Citizen Courbet pushing over the Vendome column as seen at the time by the latest version of the revolutionary satirical paper Le Pere Duchesne

During the defence of the Paris Commune in May 1871 a barricade defending the Headquarters of the National Guard at Nos. 11-17 was put up from No. 1 to No. 2 and across the Rue St. Honoré. The Versaillais troops took the barricades from the back by getting through the Hotel du Rhin at No. 4.

Félix Lepeletier, an aristocratic revolutionary, lived at No. 6 and allowed Babeuf, Buonarroti and others involved in leading the Conspiracy of Equals to meet there in March 1796. Félix’s older brother, Louis-Michel Lepeletier de Saint-Fargeau, had cast the deciding vote on the execution of Louis XVI, and that same evening, 20 January 1793, he was stabbed with a sword by one of the king’s former bodyguards.

Louis-Michel Le Peletier died soon after at his family house at No. 8 Place Vendôme. and his body was then draped over the pedestal of Louis XIV’s statue that had been pulled down in 1792. Louis XVI was guillotined the following morning.

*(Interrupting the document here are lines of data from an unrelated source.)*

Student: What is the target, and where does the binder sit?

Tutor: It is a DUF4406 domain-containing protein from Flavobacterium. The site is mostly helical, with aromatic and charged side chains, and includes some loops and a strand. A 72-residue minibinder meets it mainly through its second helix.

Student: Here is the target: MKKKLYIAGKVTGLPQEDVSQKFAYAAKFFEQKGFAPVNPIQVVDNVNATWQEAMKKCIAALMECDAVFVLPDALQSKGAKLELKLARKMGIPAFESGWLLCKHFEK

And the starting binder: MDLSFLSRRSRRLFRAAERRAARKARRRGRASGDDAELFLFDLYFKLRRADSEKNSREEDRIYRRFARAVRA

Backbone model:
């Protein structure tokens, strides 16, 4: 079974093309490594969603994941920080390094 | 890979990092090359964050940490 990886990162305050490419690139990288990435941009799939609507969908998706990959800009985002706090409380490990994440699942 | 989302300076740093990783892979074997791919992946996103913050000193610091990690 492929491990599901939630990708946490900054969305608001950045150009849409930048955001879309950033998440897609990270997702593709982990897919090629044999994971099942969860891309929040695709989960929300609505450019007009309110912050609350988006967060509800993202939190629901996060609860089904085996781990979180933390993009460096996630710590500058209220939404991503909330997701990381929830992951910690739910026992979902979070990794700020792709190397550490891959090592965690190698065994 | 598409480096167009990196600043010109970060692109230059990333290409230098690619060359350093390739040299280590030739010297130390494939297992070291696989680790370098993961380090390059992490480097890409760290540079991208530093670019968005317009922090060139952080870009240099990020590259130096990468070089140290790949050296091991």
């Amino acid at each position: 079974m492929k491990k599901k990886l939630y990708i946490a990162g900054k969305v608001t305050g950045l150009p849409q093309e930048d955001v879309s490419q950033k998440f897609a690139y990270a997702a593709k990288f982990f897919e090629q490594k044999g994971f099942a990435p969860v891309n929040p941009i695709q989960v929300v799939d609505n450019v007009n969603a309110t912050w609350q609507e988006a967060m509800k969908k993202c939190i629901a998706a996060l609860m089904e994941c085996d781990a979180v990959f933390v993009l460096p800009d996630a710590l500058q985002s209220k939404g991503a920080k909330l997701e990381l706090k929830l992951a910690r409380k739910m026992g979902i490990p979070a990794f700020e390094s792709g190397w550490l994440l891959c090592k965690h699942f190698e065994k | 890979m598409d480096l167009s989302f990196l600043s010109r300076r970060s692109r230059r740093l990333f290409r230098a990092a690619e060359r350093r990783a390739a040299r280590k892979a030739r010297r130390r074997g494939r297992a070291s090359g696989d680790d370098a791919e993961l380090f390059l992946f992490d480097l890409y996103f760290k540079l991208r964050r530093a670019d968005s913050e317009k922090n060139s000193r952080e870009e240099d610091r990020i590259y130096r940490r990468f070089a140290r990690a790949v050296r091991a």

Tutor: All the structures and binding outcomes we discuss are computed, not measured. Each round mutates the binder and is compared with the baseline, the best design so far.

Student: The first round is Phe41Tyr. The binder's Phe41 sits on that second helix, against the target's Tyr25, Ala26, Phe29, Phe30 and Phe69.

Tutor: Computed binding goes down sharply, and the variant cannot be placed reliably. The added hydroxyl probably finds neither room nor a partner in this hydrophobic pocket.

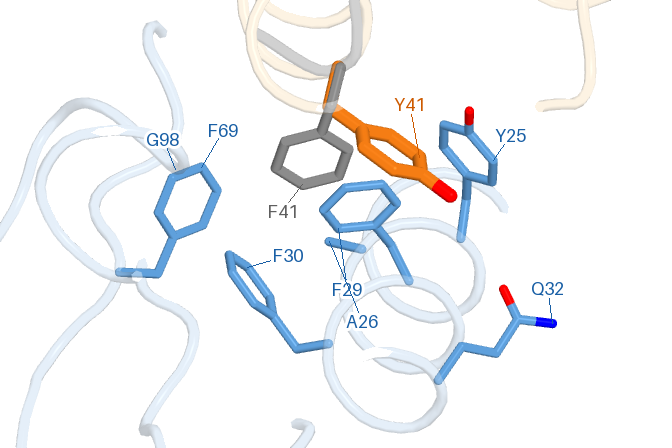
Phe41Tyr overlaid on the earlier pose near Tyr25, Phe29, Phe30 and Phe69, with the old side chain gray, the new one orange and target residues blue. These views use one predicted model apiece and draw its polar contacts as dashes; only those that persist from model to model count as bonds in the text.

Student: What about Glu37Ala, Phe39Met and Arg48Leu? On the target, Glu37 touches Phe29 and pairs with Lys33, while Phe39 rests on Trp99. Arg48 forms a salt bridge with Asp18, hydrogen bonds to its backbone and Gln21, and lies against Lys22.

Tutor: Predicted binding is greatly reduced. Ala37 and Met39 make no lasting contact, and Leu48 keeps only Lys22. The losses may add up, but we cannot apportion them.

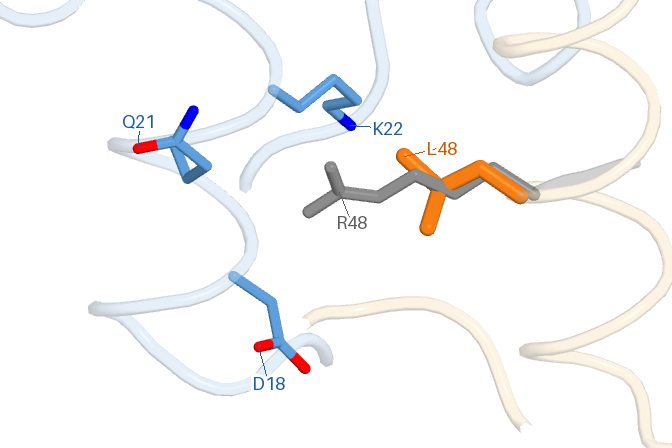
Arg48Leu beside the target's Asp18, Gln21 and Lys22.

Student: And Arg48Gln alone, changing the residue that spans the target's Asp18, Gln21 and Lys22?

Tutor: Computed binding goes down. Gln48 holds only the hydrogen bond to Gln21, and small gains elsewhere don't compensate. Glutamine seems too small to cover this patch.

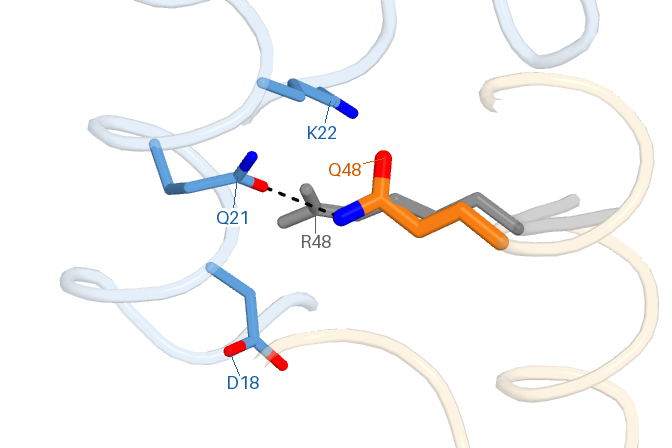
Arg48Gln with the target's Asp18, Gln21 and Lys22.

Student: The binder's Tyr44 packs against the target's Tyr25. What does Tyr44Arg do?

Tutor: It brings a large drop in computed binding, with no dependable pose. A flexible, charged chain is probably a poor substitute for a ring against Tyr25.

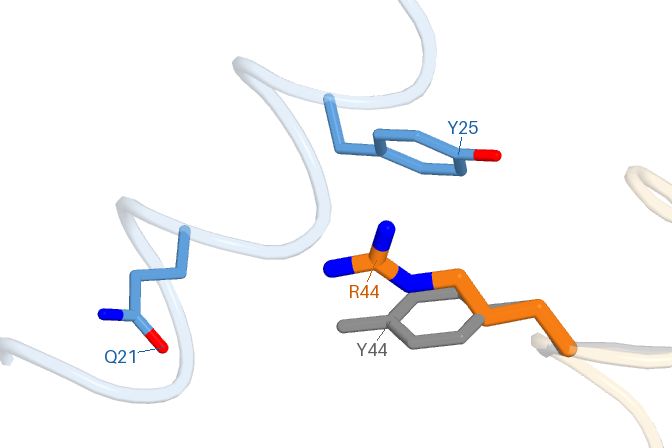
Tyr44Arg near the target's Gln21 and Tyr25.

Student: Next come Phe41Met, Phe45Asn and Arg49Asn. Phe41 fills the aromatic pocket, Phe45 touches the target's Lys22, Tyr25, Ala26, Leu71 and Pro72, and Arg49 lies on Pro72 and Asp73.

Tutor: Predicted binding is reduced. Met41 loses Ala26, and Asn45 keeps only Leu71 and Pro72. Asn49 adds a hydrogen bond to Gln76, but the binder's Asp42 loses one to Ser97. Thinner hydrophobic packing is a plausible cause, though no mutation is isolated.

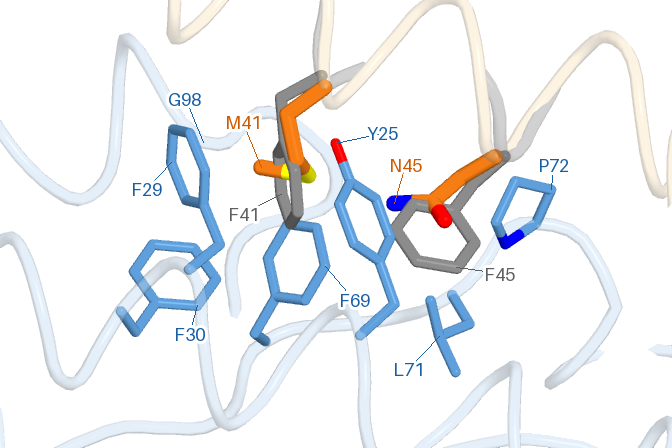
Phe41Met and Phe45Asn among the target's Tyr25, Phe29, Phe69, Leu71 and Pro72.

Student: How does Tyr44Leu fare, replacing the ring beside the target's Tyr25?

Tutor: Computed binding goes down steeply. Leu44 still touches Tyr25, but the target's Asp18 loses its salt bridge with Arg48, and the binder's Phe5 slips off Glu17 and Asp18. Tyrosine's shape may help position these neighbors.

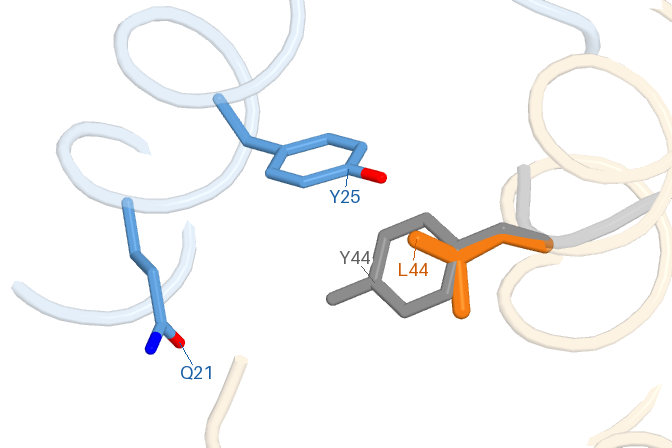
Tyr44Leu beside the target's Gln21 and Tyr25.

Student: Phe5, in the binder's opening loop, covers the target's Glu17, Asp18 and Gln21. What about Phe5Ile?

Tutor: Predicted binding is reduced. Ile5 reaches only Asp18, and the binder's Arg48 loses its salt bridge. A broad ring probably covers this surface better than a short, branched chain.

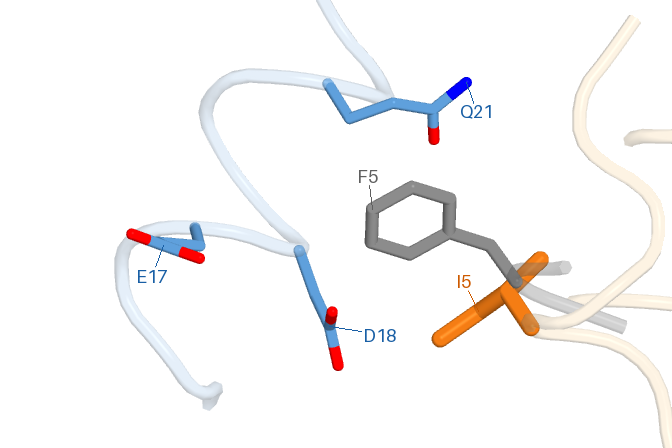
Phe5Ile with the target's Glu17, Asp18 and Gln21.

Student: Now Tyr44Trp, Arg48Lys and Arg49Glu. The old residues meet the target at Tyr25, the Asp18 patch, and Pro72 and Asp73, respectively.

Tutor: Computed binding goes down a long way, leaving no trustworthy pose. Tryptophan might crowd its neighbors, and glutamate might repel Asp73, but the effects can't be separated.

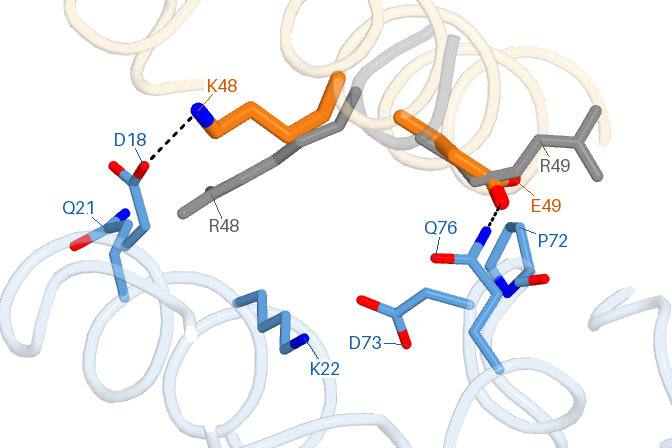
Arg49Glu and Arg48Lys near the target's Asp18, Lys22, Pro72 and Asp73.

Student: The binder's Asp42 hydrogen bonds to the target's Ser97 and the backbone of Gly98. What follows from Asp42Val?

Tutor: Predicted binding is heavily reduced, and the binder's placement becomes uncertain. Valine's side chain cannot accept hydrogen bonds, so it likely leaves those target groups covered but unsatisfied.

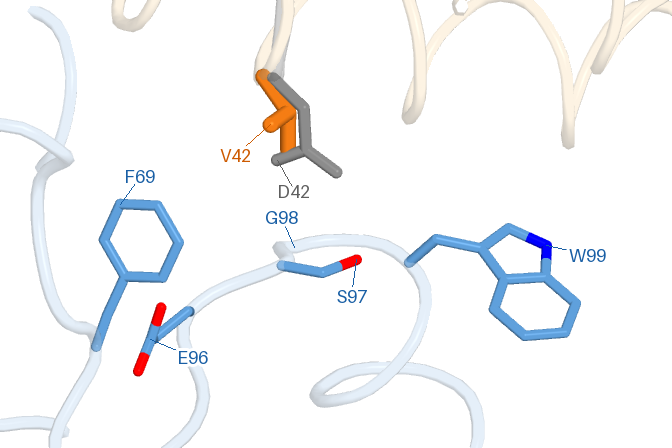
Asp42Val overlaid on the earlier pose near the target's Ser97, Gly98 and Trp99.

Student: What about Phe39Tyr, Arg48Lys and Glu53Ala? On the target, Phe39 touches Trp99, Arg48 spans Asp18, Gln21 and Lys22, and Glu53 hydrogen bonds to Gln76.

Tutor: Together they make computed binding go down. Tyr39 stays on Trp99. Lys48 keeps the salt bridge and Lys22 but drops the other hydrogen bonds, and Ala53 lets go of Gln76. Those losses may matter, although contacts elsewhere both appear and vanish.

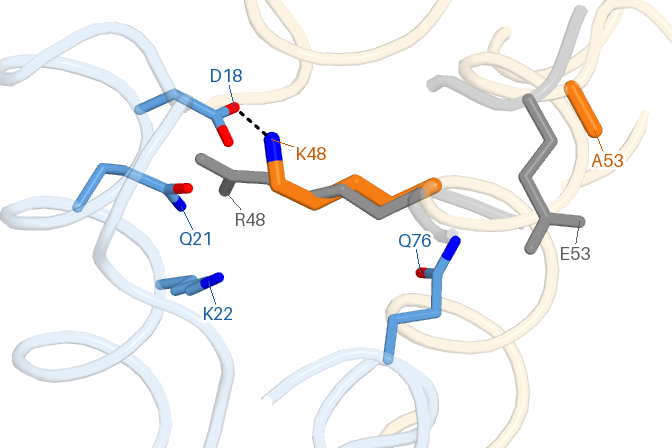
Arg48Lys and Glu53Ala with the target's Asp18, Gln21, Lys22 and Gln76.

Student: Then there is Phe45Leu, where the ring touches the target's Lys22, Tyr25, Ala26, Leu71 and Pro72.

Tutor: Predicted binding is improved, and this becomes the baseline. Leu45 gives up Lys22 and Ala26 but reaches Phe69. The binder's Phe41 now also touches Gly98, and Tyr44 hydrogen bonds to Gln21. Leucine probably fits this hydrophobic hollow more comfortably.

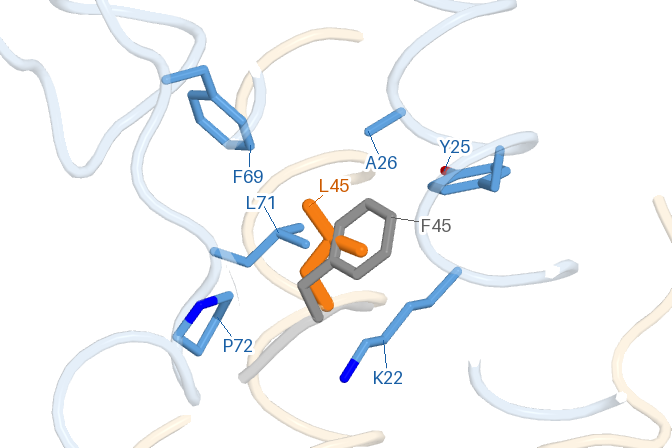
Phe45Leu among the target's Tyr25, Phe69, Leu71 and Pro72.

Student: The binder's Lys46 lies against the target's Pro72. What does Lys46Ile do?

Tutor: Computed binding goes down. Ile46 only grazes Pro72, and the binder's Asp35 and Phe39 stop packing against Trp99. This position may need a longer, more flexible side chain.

The Jacobin painter, Jacques-Louis David, painted LePeletier on his death bed, and one of his students then produced this lithograph print of it. The sword pierces a piece of paper on which is written “I vote the death of the tyrant”, and as a tribute at the bottom right of the picture David placed the inscription “David to Le Peletier. 20 January 1793′

On 18 March 1871, when the Versaillais troops tried and failed to capture the canons stored on the Montmartre and Belleville hills, four battalions of National Guardsmen from Batignolles and Montmartre marched on the National Guard Headquarters at No. 7 and threw out the commanding officer put in place there on March 5, and installed their own commanders.

Jaroslaw Dombrowski, the Polish commanding National Guard General at its headquarters in the Ministry of Justice in Nos. 11-13, was mortally wounded on May 23 1871, when all the defenders were summarily killed.

One of the only 18 Paris barricades in May 1871 that was fortified with canons crossed from Nos. 23 to 26, the Barricade of the Rue de la Paix. It was defended by the 88th, 113th and 182nd National Guard battalions. Very few of the more than one thousand defenders survived the battle.

Chopin, the former lover of George Sand, died in his first floor flat overlooking the court at No. 12 in 1849.

The Ritz Hotel at No. 15, the former Hôtel de Gramont, was colonised by senior Germans and Vichy collaborators under the Occupation and its bar was famously liberated by Ernest Hemingway on August 26 1944, when he gave some American rifles to the arriving FTP. This was also where Princess Diana and Dodi Al-Fayed had their last meal together on August 31 1997.